» **WORK ITEM**
Only the lines below from the one that contains "The surface that" through the one that contains "E16P beside the" should appear in your answer, exact and without pictures.

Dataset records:
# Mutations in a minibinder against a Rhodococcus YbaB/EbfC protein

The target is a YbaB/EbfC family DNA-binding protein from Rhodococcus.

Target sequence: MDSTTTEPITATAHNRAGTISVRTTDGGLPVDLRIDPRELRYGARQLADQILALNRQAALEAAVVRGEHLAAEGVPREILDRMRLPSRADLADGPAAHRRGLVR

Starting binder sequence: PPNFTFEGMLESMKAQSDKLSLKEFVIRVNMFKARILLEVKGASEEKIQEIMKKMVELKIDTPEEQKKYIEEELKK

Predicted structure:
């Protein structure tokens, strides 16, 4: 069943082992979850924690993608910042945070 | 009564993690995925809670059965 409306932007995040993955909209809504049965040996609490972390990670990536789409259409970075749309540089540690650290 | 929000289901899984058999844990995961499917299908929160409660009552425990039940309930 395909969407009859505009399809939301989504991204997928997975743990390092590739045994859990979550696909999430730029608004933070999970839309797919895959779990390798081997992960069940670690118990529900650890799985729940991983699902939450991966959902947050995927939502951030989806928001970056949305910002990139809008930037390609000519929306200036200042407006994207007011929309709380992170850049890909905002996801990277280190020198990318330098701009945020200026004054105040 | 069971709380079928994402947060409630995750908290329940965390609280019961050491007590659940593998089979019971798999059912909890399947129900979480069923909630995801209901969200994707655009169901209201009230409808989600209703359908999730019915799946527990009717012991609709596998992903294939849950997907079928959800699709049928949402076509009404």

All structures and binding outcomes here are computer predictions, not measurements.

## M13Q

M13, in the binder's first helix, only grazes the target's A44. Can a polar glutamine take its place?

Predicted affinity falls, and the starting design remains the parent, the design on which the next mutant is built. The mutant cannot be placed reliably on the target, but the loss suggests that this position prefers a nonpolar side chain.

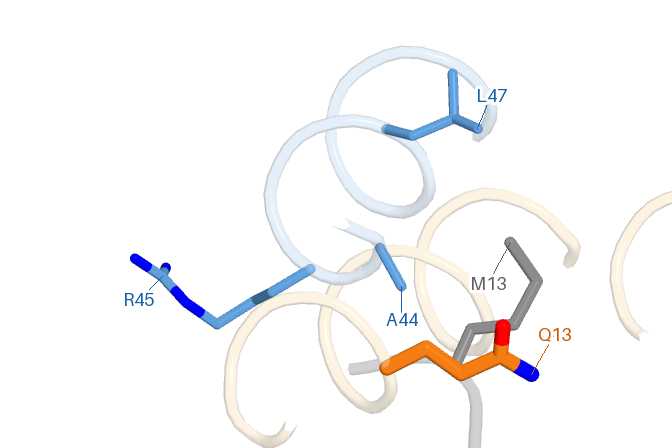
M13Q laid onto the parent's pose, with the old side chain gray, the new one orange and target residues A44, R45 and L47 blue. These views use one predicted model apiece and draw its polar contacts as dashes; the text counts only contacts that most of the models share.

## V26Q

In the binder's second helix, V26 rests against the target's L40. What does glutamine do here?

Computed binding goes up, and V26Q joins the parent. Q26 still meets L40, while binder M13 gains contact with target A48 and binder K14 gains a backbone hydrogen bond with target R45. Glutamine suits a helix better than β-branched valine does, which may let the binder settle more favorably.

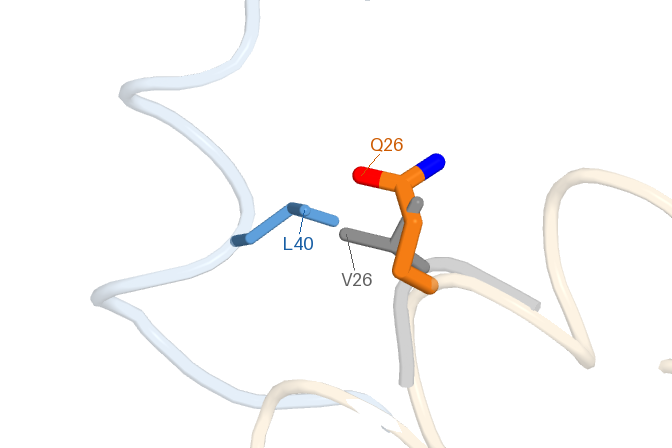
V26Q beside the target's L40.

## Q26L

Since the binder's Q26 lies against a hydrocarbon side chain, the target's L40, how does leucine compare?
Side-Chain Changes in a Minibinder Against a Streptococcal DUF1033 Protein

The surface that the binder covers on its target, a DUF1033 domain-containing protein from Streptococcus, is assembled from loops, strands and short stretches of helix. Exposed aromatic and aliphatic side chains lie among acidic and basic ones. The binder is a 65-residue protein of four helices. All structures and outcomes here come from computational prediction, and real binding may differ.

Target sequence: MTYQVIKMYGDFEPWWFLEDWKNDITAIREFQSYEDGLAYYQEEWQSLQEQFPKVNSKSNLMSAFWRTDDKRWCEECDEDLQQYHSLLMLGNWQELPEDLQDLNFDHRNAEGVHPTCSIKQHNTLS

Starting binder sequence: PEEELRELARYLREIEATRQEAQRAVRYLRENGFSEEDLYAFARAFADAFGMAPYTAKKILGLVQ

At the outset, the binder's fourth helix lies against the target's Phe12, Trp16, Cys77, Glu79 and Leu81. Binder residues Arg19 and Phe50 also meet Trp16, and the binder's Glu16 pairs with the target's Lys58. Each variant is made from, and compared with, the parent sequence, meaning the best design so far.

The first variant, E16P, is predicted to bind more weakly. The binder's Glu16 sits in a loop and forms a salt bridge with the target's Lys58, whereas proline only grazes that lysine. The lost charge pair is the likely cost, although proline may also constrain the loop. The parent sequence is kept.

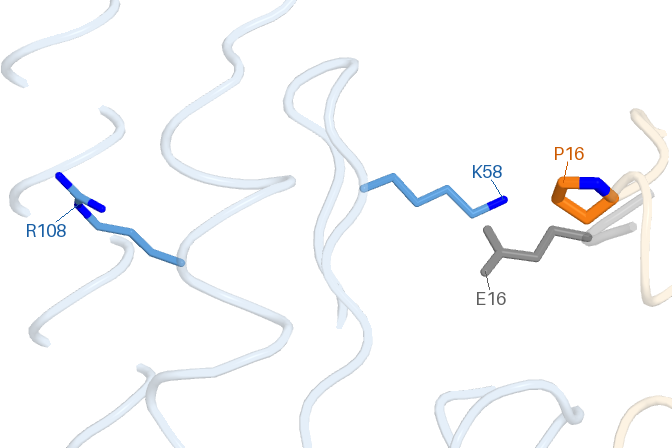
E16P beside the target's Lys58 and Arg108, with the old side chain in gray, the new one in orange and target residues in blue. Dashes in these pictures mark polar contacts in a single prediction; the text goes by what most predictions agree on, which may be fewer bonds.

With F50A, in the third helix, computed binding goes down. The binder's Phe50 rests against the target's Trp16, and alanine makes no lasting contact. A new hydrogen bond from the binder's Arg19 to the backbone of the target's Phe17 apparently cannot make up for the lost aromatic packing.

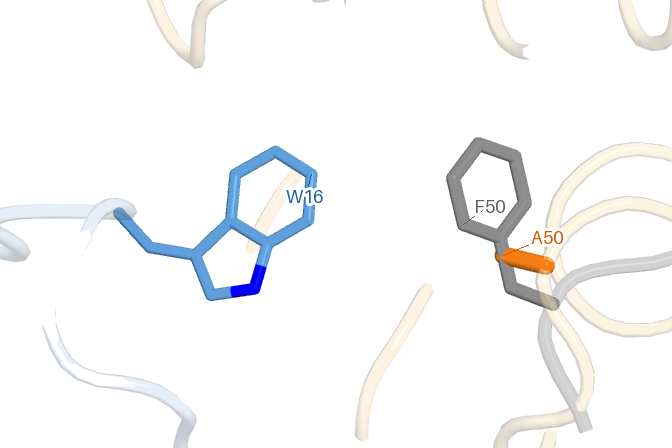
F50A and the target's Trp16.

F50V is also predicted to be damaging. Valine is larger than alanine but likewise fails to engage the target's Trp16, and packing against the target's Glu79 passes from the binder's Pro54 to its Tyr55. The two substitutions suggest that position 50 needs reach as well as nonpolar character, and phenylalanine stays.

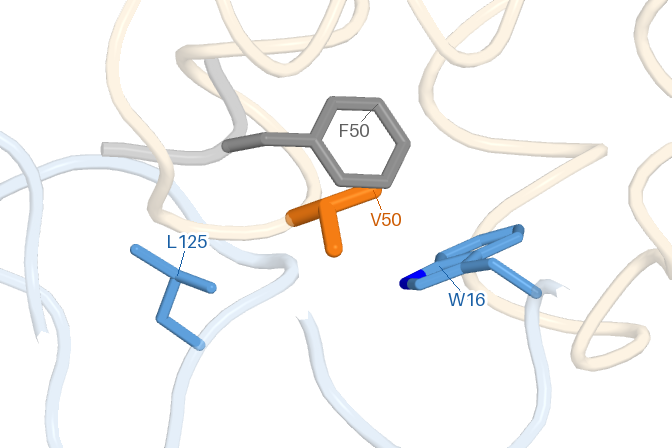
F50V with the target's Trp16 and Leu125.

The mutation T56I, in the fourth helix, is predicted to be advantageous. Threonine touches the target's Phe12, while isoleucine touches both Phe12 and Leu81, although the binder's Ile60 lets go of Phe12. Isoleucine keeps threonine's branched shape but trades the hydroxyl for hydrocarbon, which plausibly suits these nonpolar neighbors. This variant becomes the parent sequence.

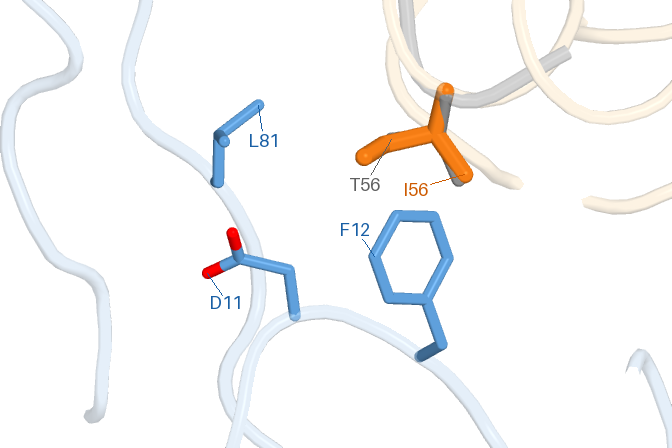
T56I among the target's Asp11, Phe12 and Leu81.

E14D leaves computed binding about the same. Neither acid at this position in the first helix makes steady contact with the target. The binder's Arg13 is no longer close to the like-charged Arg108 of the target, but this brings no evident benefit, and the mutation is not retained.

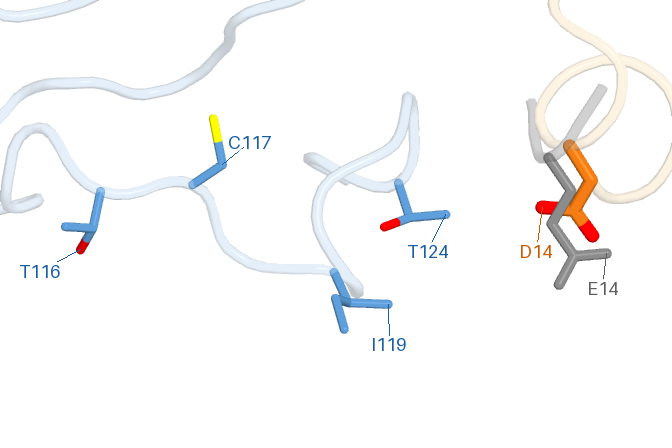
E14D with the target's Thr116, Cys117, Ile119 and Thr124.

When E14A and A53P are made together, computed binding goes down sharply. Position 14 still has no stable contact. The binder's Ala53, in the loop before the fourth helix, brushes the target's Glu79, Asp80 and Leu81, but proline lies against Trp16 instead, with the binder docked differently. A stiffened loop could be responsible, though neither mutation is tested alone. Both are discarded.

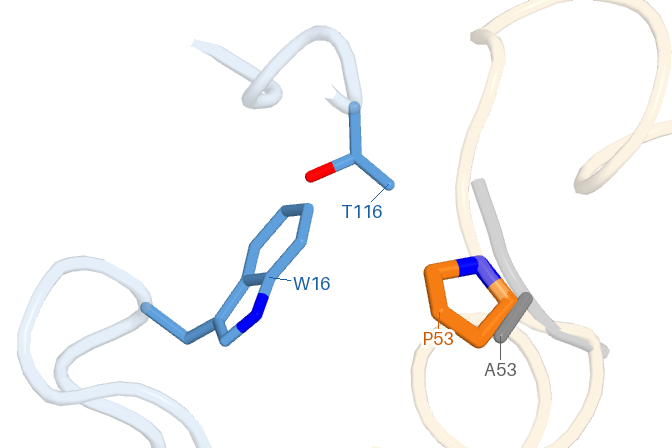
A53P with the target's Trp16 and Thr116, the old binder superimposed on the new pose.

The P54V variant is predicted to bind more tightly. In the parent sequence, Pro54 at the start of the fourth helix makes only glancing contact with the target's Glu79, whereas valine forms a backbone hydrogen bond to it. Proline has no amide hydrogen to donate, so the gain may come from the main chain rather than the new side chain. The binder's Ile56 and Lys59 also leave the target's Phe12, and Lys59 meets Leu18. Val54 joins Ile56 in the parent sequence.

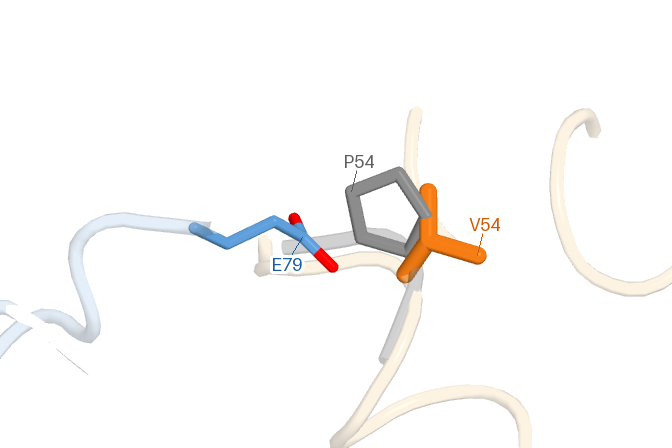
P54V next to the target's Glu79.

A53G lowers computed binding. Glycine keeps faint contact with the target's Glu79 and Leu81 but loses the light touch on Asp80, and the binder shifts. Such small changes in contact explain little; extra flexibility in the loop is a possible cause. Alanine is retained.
...
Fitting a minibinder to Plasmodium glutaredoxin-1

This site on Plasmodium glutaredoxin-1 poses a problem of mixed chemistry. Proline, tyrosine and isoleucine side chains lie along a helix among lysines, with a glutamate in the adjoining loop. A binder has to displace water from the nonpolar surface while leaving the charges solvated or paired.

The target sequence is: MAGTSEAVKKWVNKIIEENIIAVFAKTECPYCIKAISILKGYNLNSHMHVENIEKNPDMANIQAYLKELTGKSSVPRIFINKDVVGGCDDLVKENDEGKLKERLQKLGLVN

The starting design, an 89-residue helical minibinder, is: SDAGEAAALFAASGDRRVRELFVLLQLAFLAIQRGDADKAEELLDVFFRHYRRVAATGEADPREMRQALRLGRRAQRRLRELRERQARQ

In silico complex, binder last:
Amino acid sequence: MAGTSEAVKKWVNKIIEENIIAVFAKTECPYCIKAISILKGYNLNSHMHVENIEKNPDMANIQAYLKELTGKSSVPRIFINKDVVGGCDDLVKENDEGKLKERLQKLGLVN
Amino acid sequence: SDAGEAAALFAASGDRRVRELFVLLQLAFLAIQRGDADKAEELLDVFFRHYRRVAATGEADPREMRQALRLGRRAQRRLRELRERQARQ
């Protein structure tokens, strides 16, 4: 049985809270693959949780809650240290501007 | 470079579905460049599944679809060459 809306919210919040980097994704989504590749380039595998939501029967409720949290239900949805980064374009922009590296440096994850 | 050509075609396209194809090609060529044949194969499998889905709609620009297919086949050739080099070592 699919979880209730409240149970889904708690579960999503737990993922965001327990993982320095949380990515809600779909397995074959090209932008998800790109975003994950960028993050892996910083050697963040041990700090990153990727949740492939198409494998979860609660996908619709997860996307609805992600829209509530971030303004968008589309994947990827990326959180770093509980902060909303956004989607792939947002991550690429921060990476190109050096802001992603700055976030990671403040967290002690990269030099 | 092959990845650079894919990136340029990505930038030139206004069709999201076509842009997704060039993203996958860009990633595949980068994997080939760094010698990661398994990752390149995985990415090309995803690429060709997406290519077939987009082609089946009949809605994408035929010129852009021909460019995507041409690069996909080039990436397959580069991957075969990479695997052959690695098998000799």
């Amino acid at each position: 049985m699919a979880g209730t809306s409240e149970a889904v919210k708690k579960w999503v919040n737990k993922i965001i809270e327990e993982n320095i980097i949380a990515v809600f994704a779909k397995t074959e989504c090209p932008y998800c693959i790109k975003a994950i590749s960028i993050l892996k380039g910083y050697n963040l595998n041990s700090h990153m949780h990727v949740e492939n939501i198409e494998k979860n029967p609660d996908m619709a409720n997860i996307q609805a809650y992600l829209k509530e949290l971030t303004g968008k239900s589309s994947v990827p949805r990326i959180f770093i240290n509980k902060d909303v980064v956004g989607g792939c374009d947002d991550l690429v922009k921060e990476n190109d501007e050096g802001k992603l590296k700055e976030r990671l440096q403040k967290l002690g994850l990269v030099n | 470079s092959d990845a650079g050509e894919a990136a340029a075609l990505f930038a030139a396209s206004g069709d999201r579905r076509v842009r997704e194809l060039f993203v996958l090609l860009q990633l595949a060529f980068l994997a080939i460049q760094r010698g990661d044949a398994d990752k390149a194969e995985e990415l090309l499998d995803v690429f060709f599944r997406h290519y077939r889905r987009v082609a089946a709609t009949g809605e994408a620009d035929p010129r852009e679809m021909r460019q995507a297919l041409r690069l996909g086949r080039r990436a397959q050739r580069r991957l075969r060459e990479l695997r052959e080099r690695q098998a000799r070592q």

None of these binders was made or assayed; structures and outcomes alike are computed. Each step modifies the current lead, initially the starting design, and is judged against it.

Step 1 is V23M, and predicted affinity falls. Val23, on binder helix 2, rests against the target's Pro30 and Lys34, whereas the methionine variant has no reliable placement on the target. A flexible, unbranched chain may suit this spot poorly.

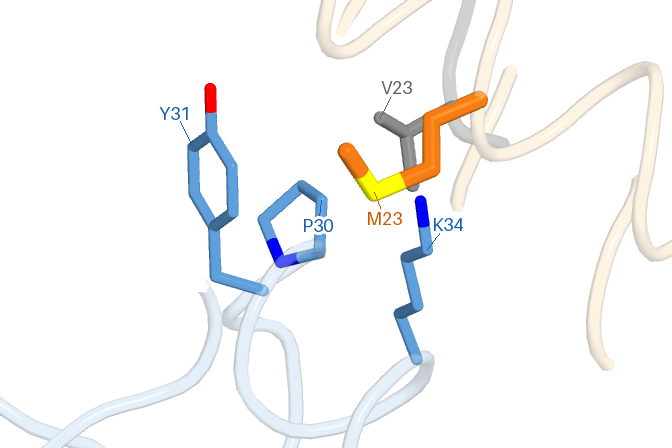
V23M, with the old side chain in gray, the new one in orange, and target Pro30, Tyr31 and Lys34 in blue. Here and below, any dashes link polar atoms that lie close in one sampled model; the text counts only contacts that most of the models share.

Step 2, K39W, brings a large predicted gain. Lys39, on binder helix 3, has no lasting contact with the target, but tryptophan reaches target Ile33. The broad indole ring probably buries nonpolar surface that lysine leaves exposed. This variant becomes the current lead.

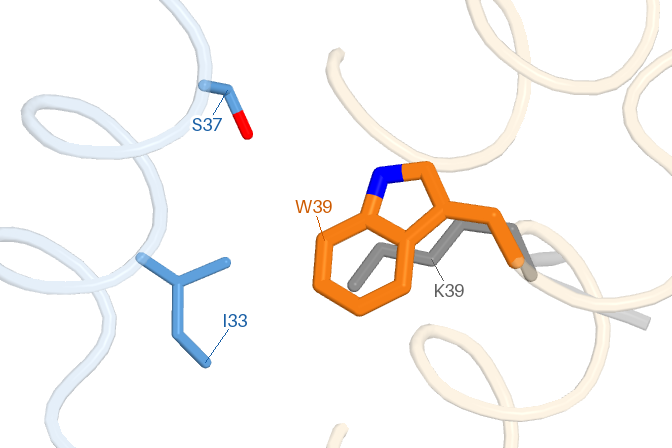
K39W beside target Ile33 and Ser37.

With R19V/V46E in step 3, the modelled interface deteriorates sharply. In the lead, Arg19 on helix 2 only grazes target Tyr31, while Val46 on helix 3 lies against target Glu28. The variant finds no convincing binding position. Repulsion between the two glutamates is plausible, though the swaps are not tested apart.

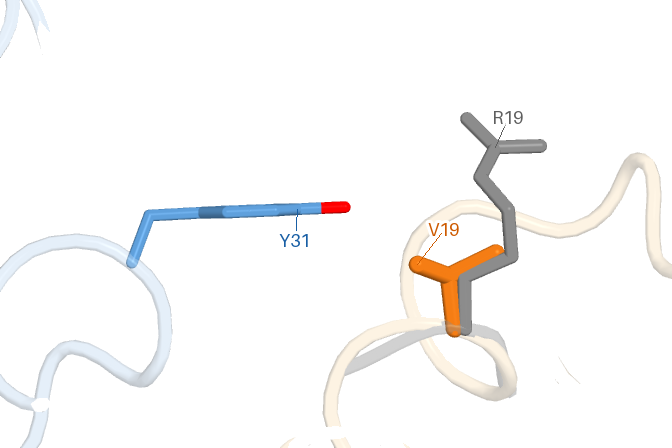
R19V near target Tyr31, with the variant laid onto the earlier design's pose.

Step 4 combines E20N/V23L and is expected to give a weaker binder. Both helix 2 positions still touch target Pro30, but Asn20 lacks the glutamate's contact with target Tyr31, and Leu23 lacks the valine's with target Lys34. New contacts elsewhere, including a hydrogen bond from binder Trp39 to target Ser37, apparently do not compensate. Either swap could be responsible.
---
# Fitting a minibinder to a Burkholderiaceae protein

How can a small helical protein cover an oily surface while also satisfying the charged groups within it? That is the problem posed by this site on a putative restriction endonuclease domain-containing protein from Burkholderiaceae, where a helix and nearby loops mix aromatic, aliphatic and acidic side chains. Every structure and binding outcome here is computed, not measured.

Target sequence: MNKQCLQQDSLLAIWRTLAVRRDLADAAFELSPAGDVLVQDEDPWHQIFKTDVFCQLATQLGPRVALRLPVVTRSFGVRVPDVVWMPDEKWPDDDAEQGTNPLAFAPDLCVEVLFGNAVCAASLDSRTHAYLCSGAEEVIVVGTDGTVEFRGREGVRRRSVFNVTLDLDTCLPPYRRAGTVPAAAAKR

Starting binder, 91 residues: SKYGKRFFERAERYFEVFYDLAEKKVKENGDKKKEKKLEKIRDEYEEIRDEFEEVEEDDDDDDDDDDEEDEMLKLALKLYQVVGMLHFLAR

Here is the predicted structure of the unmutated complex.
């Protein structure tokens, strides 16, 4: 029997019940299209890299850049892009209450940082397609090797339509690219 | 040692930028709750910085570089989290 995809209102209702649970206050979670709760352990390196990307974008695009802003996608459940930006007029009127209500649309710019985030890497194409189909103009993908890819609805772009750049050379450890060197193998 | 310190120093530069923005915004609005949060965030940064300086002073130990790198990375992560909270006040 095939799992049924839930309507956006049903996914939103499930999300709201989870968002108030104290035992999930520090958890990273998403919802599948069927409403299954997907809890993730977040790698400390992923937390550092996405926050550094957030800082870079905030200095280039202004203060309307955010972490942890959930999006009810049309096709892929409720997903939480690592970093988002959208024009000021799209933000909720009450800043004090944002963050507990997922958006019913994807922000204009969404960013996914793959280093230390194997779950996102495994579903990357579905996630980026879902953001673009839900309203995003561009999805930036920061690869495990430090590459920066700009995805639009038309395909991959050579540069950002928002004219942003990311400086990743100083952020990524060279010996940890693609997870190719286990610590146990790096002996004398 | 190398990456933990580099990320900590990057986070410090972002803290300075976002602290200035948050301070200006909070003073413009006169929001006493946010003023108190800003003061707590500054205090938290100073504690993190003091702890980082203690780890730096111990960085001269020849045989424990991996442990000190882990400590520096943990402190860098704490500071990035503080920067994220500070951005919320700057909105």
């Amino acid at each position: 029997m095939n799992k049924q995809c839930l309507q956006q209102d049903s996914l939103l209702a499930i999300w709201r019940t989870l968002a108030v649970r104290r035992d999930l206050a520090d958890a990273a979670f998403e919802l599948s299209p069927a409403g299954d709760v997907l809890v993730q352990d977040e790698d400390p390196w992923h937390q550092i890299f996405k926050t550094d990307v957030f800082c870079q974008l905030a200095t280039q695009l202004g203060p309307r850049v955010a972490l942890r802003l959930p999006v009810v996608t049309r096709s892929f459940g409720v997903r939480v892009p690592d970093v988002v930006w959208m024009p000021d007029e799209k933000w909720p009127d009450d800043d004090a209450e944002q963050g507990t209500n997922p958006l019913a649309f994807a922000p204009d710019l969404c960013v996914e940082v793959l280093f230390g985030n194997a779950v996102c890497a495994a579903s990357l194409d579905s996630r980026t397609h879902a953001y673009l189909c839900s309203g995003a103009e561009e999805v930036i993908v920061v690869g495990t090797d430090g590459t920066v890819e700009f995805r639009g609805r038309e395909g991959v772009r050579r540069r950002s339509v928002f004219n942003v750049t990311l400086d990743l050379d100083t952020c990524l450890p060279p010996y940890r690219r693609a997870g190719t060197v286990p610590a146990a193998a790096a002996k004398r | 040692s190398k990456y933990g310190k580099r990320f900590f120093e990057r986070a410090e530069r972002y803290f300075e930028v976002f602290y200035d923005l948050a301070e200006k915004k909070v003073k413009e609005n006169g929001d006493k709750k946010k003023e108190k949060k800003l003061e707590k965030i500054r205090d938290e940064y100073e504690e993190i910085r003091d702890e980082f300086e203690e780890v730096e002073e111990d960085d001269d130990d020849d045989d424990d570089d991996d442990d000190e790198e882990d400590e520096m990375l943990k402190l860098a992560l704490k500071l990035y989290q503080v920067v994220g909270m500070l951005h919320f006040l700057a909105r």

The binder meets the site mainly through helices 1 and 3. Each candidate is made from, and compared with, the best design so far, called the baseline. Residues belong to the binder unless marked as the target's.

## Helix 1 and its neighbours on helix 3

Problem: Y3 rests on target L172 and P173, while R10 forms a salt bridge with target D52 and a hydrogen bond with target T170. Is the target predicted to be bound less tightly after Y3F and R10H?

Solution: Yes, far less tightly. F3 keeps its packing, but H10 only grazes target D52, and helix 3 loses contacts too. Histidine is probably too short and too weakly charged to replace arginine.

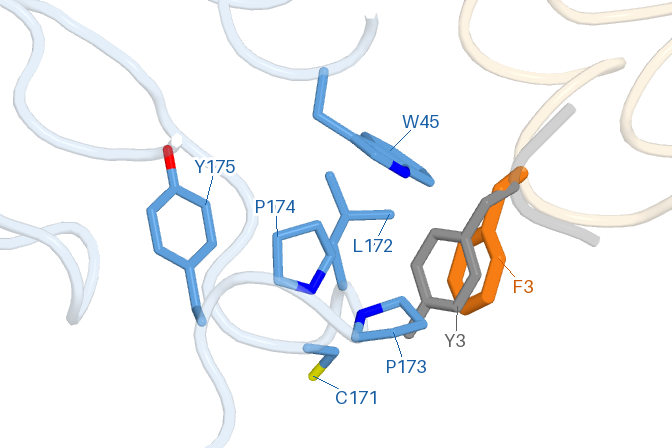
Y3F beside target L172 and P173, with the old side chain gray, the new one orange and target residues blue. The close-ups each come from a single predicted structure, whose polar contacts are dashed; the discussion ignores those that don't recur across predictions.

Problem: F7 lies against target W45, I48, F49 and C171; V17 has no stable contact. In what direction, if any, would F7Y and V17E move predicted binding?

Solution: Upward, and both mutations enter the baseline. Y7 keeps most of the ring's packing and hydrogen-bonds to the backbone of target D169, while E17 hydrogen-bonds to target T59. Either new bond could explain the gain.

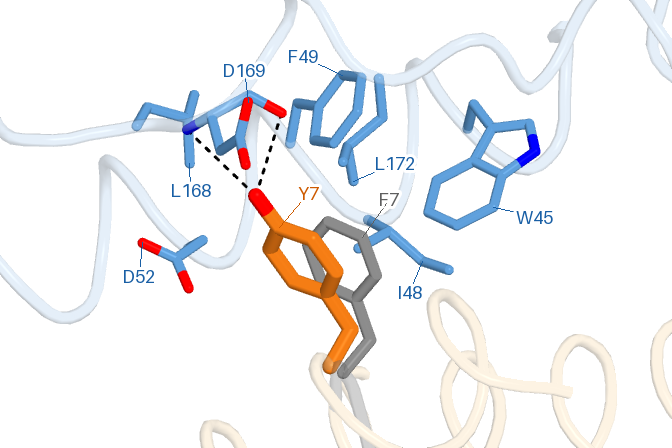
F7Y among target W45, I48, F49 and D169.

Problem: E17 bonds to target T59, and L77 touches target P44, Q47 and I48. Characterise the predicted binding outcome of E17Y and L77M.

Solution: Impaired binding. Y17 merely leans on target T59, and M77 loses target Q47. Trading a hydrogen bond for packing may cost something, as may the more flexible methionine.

» **RESPONSE TO THIS EXERCISE**
The surface that the binder covers on its target, a DUF1033 domain-containing protein from Streptococcus, is assembled from loops, strands and short stretches of helix. Exposed aromatic and aliphatic side chains lie among acidic and basic ones. The binder is a 65-residue protein of four helices. All structures and outcomes here come from computational prediction, and real binding may differ.

Target sequence: MTYQVIKMYGDFEPWWFLEDWKNDITAIREFQSYEDGLAYYQEEWQSLQEQFPKVNSKSNLMSAFWRTDDKRWCEECDEDLQQYHSLLMLGNWQELPEDLQDLNFDHRNAEGVHPTCSIKQHNTLS

Starting binder sequence: PEEELRELARYLREIEATRQEAQRAVRYLRENGFSEEDLYAFARAFADAFGMAPYTAKKILGLVQ

At the outset, the binder's fourth helix lies against the target's Phe12, Trp16, Cys77, Glu79 and Leu81. Binder residues Arg19 and Phe50 also meet Trp16, and the binder's Glu16 pairs with the target's Lys58. Each variant is made from, and compared with, the parent sequence, meaning the best design so far.

The first variant, E16P, is predicted to bind more weakly. The binder's Glu16 sits in a loop and forms a salt bridge with the target's Lys58, whereas proline only grazes that lysine. The lost charge pair is the likely cost, although proline may also constrain the loop. The parent sequence is kept.

E16P beside the target's Lys58 and Arg108, with the old side chain in gray, the new one in orange and target residues in blue. Dashes in these pictures mark polar contacts in a single prediction; the text goes by what most predictions agree on, which may be fewer bonds.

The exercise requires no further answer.